**Exercise goal:**
Give the data again in its entirety, exactly as provided.

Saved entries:
——————————

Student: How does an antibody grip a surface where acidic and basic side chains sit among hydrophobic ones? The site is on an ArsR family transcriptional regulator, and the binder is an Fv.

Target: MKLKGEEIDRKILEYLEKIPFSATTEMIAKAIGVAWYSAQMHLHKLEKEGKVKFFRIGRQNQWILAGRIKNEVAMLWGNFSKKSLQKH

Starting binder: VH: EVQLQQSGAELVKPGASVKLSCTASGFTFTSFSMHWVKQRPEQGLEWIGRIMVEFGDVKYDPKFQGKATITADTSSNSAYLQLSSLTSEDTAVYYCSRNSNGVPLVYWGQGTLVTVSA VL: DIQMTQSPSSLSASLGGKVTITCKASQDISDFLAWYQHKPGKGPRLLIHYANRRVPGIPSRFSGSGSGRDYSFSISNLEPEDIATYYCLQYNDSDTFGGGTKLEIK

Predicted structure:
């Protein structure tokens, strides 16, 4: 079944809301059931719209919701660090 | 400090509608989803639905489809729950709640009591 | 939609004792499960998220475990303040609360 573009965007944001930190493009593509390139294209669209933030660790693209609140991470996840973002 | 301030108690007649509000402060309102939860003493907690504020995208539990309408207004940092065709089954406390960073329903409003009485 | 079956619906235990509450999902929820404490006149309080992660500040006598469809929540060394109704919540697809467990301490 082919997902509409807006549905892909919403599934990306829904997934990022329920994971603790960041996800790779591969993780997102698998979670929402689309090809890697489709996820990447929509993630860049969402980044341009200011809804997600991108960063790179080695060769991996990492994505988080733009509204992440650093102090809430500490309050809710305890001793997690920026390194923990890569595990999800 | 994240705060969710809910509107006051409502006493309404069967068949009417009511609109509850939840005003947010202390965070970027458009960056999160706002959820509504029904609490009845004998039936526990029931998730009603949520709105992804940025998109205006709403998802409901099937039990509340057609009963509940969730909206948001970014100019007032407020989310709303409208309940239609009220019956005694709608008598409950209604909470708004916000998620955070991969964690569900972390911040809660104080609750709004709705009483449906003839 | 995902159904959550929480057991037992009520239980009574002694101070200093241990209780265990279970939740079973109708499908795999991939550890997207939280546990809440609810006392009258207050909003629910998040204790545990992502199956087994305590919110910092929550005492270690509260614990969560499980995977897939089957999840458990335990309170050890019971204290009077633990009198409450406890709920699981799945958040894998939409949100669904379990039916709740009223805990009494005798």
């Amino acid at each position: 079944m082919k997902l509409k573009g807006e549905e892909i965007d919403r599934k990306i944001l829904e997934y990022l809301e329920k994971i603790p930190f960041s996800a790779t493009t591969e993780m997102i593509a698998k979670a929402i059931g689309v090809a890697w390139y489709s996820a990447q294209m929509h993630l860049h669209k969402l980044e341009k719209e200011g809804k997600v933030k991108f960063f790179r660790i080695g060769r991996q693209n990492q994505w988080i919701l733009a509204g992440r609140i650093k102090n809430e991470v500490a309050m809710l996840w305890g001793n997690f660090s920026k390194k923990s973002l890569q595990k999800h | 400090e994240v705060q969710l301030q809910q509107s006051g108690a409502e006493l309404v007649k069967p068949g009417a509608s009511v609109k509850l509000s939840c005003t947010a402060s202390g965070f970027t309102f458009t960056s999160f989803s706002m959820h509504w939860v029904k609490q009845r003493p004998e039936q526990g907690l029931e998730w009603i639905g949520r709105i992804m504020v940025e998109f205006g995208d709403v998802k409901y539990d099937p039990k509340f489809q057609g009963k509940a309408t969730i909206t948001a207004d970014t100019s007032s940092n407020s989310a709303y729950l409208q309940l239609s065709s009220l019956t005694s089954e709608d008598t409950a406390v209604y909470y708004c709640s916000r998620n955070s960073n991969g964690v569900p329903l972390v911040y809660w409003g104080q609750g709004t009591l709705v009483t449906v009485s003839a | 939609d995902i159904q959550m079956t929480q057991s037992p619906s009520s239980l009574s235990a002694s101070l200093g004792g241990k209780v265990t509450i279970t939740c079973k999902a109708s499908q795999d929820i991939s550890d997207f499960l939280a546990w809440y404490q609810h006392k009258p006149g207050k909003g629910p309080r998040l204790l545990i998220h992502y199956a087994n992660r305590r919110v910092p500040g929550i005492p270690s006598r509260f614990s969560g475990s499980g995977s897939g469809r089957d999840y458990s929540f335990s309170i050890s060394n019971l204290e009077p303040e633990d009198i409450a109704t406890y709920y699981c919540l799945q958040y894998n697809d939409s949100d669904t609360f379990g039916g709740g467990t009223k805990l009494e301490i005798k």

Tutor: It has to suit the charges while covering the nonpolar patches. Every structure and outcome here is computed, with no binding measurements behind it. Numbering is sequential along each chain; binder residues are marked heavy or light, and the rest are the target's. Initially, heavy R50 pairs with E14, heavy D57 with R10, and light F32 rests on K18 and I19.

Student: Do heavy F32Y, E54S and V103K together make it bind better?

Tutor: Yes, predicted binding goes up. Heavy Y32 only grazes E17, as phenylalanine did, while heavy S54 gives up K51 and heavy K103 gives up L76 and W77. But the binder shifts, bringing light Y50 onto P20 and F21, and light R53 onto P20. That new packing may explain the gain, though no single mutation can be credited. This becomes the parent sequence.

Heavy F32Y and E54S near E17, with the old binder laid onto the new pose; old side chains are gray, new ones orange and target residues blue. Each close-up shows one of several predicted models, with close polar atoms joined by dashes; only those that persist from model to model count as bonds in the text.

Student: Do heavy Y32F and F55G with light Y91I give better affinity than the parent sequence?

——————————

**Answer section:**
Student: How does an antibody grip a surface where acidic and basic side chains sit among hydrophobic ones? The site is on an ArsR family transcriptional regulator, and the binder is an Fv.

Target: MKLKGEEIDRKILEYLEKIPFSATTEMIAKAIGVAWYSAQMHLHKLEKEGKVKFFRIGRQNQWILAGRIKNEVAMLWGNFSKKSLQKH

Starting binder: VH: EVQLQQSGAELVKPGASVKLSCTASGFTFTSFSMHWVKQRPEQGLEWIGRIMVEFGDVKYDPKFQGKATITADTSSNSAYLQLSSLTSEDTAVYYCSRNSNGVPLVYWGQGTLVTVSA VL: DIQMTQSPSSLSASLGGKVTITCKASQDISDFLAWYQHKPGKGPRLLIHYANRRVPGIPSRFSGSGSGRDYSFSISNLEPEDIATYYCLQYNDSDTFGGGTKLEIK

Predicted structure:
């Protein structure tokens, strides 16, 4: 079944809301059931719209919701660090 | 400090509608989803639905489809729950709640009591 | 939609004792499960998220475990303040609360 573009965007944001930190493009593509390139294209669209933030660790693209609140991470996840973002 | 301030108690007649509000402060309102939860003493907690504020995208539990309408207004940092065709089954406390960073329903409003009485 | 079956619906235990509450999902929820404490006149309080992660500040006598469809929540060394109704919540697809467990301490 082919997902509409807006549905892909919403599934990306829904997934990022329920994971603790960041996800790779591969993780997102698998979670929402689309090809890697489709996820990447929509993630860049969402980044341009200011809804997600991108960063790179080695060769991996990492994505988080733009509204992440650093102090809430500490309050809710305890001793997690920026390194923990890569595990999800 | 994240705060969710809910509107006051409502006493309404069967068949009417009511609109509850939840005003947010202390965070970027458009960056999160706002959820509504029904609490009845004998039936526990029931998730009603949520709105992804940025998109205006709403998802409901099937039990509340057609009963509940969730909206948001970014100019007032407020989310709303409208309940239609009220019956005694709608008598409950209604909470708004916000998620955070991969964690569900972390911040809660104080609750709004709705009483449906003839 | 995902159904959550929480057991037992009520239980009574002694101070200093241990209780265990279970939740079973109708499908795999991939550890997207939280546990809440609810006392009258207050909003629910998040204790545990992502199956087994305590919110910092929550005492270690509260614990969560499980995977897939089957999840458990335990309170050890019971204290009077633990009198409450406890709920699981799945958040894998939409949100669904379990039916709740009223805990009494005798």
């Amino acid at each position: 079944m082919k997902l509409k573009g807006e549905e892909i965007d919403r599934k990306i944001l829904e997934y990022l809301e329920k994971i603790p930190f960041s996800a790779t493009t591969e993780m997102i593509a698998k979670a929402i059931g689309v090809a890697w390139y489709s996820a990447q294209m929509h993630l860049h669209k969402l980044e341009k719209e200011g809804k997600v933030k991108f960063f790179r660790i080695g060769r991996q693209n990492q994505w988080i919701l733009a509204g992440r609140i650093k102090n809430e991470v500490a309050m809710l996840w305890g001793n997690f660090s920026k390194k923990s973002l890569q595990k999800h | 400090e994240v705060q969710l301030q809910q509107s006051g108690a409502e006493l309404v007649k069967p068949g009417a509608s009511v609109k509850l509000s939840c005003t947010a402060s202390g965070f970027t309102f458009t960056s999160f989803s706002m959820h509504w939860v029904k609490q009845r003493p004998e039936q526990g907690l029931e998730w009603i639905g949520r709105i992804m504020v940025e998109f205006g995208d709403v998802k409901y539990d099937p039990k509340f489809q057609g009963k509940a309408t969730i909206t948001a207004d970014t100019s007032s940092n407020s989310a709303y729950l409208q309940l239609s065709s009220l019956t005694s089954e709608d008598t409950a406390v209604y909470y708004c709640s916000r998620n955070s960073n991969g964690v569900p329903l972390v911040y809660w409003g104080q609750g709004t009591l709705v009483t449906v009485s003839a | 939609d995902i159904q959550m079956t929480q057991s037992p619906s009520s239980l009574s235990a002694s101070l200093g004792g241990k209780v265990t509450i279970t939740c079973k999902a109708s499908q795999d929820i991939s550890d997207f499960l939280a546990w809440y404490q609810h006392k009258p006149g207050k909003g629910p309080r998040l204790l545990i998220h992502y199956a087994n992660r305590r919110v910092p500040g929550i005492p270690s006598r509260f614990s969560g475990s499980g995977s897939g469809r089957d999840y458990s929540f335990s309170i050890s060394n019971l204290e009077p303040e633990d009198i409450a109704t406890y709920y699981c919540l799945q958040y894998n697809d939409s949100d669904t609360f379990g039916g709740g467990t009223k805990l009494e301490i005798k």

Tutor: It has to suit the charges while covering the nonpolar patches. Every structure and outcome here is computed, with no binding measurements behind it. Numbering is sequential along each chain; binder residues are marked heavy or light, and the rest are the target's. Initially, heavy R50 pairs with E14, heavy D57 with R10, and light F32 rests on K18 and I19.

Student: Do heavy F32Y, E54S and V103K together make it bind better?

Tutor: Yes, predicted binding goes up. Heavy Y32 only grazes E17, as phenylalanine did, while heavy S54 gives up K51 and heavy K103 gives up L76 and W77. But the binder shifts, bringing light Y50 onto P20 and F21, and light R53 onto P20. That new packing may explain the gain, though no single mutation can be credited. This becomes the parent sequence.

Heavy F32Y and E54S near E17, with the old binder laid onto the new pose; old side chains are gray, new ones orange and target residues blue. Each close-up shows one of several predicted models, with close polar atoms joined by dashes; only those that persist from model to model count as bonds in the text.

Student: Do heavy Y32F and F55G with light Y91I give better affinity than the parent sequence?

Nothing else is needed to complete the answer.